Until now, engineering researchers have been unable to capitalize on theoreticians' predictions of the power of light to control light. The failure of real materials to live up to their theoretical potential has become known as the "Kuzyk quantum gap" in molecular nonlinear optics. "Molecular materials used to switch light signals with light have, until now, been considerably weaker than fundamental physics say they could be," says Sargent. "With this work, the ultimate capacity to process information-bearing signals using light is within our practical grasp."

To breach the Kuzyk quantum gap, Carleton University chemistry professor Wayne Wang and colleague Connie Kuang designed a material that combined nanometre-sized spherical particles known as "buckyballs" (molecules of carbon atoms resembling soccer balls) with a designed class of polymer. The polymer and buckyball combination created a clear, smooth film designed to make light particles pick up each other's patterns.

Sargent and U of T colleague Qiying Chen then studied the optical properties of this new hybrid material. They found that the material was able to process information carried at telecommunications wavelengths – the infrared colours of light used in fibre-optic cables. "Photons – particles of light – interacted unusually strongly with one another across the set of wavelengths used for communications," says Sargent. "Calculations based on these measurements reveal that we came closer than ever to achieving what quantum mechanical physics tells us is possible."

According to Sargent, future fibre-optic communication systems could relay signals around the global network with picosecond (one trillionth of a second) switching times, resulting in an Internet 100 times faster. To do this, they need to avoid unnecessary conversions of signals between optical and electronic form. Says Sargent: "By creating a new hybrid material that can harness a light beam's power, we've demonstrated a new class of materials which meets the engineering needs of future photonic networks."

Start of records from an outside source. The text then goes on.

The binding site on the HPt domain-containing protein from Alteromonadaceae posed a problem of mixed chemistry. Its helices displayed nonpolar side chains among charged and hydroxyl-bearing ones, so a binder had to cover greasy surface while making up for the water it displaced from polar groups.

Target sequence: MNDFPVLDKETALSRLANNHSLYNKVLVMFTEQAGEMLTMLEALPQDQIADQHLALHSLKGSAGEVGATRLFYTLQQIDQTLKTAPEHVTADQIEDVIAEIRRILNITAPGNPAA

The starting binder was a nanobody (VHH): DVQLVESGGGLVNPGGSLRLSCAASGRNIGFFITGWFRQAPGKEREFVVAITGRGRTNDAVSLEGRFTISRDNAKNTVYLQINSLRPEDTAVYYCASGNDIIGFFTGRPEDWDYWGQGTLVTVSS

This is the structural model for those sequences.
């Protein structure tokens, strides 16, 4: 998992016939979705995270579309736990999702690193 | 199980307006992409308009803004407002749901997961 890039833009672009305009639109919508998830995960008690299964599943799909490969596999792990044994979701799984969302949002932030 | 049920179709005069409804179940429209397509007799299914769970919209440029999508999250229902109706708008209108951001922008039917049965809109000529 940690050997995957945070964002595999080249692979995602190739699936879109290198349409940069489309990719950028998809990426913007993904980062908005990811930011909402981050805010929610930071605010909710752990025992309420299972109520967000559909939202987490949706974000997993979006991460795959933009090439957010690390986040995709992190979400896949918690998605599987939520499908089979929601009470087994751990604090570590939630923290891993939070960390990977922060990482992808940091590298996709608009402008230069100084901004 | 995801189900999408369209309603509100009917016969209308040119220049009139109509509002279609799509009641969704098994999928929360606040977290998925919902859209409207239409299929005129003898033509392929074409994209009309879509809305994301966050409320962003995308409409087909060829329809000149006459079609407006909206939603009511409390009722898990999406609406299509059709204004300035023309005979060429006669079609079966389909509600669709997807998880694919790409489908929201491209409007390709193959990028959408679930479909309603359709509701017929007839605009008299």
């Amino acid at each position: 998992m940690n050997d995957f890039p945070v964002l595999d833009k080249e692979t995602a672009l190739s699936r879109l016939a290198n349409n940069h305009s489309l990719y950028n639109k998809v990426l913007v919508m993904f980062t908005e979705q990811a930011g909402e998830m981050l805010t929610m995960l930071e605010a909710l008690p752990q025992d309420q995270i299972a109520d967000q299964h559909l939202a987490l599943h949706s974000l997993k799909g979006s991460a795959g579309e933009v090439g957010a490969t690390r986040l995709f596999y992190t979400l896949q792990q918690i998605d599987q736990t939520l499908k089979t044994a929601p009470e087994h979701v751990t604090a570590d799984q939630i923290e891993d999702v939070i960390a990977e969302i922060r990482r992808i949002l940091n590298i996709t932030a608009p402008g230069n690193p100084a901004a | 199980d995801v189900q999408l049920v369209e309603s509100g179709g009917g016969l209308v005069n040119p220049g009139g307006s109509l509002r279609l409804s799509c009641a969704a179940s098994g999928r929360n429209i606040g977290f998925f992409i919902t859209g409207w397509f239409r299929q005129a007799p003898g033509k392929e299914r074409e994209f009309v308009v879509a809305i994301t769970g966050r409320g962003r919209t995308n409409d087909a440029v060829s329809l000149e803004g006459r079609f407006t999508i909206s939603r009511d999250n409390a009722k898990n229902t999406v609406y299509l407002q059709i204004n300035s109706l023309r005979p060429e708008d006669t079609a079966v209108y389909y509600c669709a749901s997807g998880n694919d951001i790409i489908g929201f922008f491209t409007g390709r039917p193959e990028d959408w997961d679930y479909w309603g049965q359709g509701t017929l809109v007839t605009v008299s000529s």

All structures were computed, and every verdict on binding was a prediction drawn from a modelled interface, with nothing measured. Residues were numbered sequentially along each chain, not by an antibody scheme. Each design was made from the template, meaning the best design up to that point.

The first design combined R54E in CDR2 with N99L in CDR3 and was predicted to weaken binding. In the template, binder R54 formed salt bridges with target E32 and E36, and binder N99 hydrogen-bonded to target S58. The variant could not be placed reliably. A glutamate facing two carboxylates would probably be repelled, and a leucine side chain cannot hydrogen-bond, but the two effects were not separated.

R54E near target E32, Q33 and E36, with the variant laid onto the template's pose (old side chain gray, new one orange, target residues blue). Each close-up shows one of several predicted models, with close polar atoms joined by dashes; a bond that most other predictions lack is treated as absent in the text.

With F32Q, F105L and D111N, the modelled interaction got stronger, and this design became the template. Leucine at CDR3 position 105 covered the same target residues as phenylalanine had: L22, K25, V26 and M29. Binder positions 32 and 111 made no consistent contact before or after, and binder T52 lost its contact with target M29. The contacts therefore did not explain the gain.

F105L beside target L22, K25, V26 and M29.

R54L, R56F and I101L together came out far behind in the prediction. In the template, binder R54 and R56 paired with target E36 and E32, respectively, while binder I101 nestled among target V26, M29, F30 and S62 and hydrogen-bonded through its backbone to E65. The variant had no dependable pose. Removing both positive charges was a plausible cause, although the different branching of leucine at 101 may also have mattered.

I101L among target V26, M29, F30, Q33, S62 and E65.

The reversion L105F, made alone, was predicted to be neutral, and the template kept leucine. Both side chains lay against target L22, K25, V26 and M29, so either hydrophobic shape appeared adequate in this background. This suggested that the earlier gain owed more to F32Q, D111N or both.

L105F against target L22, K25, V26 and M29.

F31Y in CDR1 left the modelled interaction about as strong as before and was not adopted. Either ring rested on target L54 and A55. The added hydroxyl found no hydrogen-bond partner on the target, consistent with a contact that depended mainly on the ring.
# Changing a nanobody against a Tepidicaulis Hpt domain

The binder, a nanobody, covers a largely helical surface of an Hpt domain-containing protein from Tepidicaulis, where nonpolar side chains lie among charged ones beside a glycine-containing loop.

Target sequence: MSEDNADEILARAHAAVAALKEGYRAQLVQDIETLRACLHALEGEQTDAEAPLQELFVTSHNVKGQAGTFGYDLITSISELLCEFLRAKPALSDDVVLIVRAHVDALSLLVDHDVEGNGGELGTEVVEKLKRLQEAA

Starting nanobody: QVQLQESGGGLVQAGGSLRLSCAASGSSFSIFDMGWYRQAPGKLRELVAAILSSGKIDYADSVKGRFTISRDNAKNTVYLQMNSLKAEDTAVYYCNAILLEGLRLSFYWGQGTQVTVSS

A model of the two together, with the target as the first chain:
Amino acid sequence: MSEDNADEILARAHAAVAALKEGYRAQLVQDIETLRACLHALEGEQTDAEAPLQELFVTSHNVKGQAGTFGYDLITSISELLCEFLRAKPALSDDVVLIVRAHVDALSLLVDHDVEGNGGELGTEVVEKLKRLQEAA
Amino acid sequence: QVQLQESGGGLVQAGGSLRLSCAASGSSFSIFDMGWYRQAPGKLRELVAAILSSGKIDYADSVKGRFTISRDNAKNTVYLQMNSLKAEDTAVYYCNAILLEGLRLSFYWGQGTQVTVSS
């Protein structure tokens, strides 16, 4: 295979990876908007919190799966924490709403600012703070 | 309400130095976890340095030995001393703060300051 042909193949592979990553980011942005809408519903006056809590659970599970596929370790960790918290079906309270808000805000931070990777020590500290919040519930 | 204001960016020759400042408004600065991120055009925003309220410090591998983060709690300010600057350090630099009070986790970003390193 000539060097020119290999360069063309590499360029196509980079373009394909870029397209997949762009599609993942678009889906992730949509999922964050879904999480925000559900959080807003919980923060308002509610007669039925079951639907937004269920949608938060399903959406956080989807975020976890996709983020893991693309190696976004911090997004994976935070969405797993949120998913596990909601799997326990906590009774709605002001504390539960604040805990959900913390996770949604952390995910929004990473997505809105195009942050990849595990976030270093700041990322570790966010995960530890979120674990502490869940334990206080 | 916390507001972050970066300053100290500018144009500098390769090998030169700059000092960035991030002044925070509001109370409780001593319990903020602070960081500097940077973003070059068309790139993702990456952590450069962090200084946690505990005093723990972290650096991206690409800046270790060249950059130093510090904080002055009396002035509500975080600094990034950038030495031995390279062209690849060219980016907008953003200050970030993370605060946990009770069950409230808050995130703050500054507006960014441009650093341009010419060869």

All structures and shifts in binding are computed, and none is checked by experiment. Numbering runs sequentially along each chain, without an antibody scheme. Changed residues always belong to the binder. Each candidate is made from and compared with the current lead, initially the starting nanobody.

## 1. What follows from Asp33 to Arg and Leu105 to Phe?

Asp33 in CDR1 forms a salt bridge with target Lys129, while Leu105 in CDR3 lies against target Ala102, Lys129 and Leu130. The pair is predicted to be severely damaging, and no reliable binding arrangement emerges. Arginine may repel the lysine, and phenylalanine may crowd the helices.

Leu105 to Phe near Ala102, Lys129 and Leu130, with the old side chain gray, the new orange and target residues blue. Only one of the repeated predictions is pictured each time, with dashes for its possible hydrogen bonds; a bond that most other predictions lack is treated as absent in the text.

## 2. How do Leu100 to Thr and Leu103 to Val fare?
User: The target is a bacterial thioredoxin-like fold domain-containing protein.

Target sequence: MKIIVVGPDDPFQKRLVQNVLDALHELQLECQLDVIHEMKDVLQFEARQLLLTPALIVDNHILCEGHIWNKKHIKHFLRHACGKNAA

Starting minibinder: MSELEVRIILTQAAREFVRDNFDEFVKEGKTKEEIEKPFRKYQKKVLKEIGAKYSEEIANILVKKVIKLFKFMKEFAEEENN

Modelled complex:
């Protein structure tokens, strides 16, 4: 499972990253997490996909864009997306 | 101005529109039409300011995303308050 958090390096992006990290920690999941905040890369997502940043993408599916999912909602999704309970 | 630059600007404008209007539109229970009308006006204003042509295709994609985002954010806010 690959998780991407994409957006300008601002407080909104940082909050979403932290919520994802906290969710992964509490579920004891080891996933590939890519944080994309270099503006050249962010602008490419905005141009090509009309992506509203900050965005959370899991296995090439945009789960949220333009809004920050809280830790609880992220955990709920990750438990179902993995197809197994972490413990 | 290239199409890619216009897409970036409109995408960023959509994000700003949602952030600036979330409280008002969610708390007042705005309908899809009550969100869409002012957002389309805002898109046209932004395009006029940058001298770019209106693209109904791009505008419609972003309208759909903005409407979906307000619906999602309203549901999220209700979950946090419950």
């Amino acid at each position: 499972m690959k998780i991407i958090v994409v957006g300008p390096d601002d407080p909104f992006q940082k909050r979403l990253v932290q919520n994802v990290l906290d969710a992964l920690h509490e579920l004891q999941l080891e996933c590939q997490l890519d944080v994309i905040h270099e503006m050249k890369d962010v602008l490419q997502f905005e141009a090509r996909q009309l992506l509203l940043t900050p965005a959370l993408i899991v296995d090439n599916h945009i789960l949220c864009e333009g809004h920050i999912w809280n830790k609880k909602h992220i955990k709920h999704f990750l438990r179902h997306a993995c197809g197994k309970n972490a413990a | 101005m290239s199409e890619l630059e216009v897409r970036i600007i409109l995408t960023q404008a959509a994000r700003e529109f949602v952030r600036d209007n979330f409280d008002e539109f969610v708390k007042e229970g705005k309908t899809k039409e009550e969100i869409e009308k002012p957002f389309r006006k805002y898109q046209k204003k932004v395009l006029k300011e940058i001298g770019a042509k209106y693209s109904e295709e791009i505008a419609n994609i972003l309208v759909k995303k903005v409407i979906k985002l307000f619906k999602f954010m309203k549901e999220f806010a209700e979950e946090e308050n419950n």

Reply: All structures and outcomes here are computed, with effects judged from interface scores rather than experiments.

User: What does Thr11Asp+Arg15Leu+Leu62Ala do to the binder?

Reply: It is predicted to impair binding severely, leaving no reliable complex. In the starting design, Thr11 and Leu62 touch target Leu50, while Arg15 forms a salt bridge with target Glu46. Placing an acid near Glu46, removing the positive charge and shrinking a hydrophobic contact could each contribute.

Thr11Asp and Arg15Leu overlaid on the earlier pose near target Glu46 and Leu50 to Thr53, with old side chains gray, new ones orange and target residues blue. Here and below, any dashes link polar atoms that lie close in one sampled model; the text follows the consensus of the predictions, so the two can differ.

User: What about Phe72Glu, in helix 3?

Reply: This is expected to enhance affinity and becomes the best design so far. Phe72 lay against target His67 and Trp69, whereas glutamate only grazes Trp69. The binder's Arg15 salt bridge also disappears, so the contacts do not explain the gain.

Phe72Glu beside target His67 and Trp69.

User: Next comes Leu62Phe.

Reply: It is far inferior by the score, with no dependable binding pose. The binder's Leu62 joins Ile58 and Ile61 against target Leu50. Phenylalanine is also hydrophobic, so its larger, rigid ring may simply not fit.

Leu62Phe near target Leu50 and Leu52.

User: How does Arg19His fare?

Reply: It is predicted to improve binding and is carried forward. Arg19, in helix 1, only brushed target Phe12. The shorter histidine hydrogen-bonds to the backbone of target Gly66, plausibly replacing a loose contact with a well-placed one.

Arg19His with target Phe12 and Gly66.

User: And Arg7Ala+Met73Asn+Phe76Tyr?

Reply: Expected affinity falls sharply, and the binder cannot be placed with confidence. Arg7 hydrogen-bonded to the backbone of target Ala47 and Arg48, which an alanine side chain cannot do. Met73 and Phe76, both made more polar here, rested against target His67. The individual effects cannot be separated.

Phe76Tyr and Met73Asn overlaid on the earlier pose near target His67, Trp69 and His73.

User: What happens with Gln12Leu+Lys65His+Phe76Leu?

The paper addresses a limit originally predicted by Washington State University theorist and physicist Professor Mark Kuzyk. Kuzyk was the first to predict the fundamental physical limits on the nonlinear properties of molecular materials in 2000 and says that by approaching the quantum limit, the U of T-Carleton team has succeeded where all other researchers have failed.

"The report on reaching the quantum limit by the Toronto and Carleton team of researchers is a major advance in the science of nonlinear optical materials that will impact directly many important technologies," says Kuzyk. "This intelligent nanoscale approach to engineering nonlinear-optical materials, which is guided by principles of quantum physics, is the birth of a new and significant materials development paradigm in synthetic research."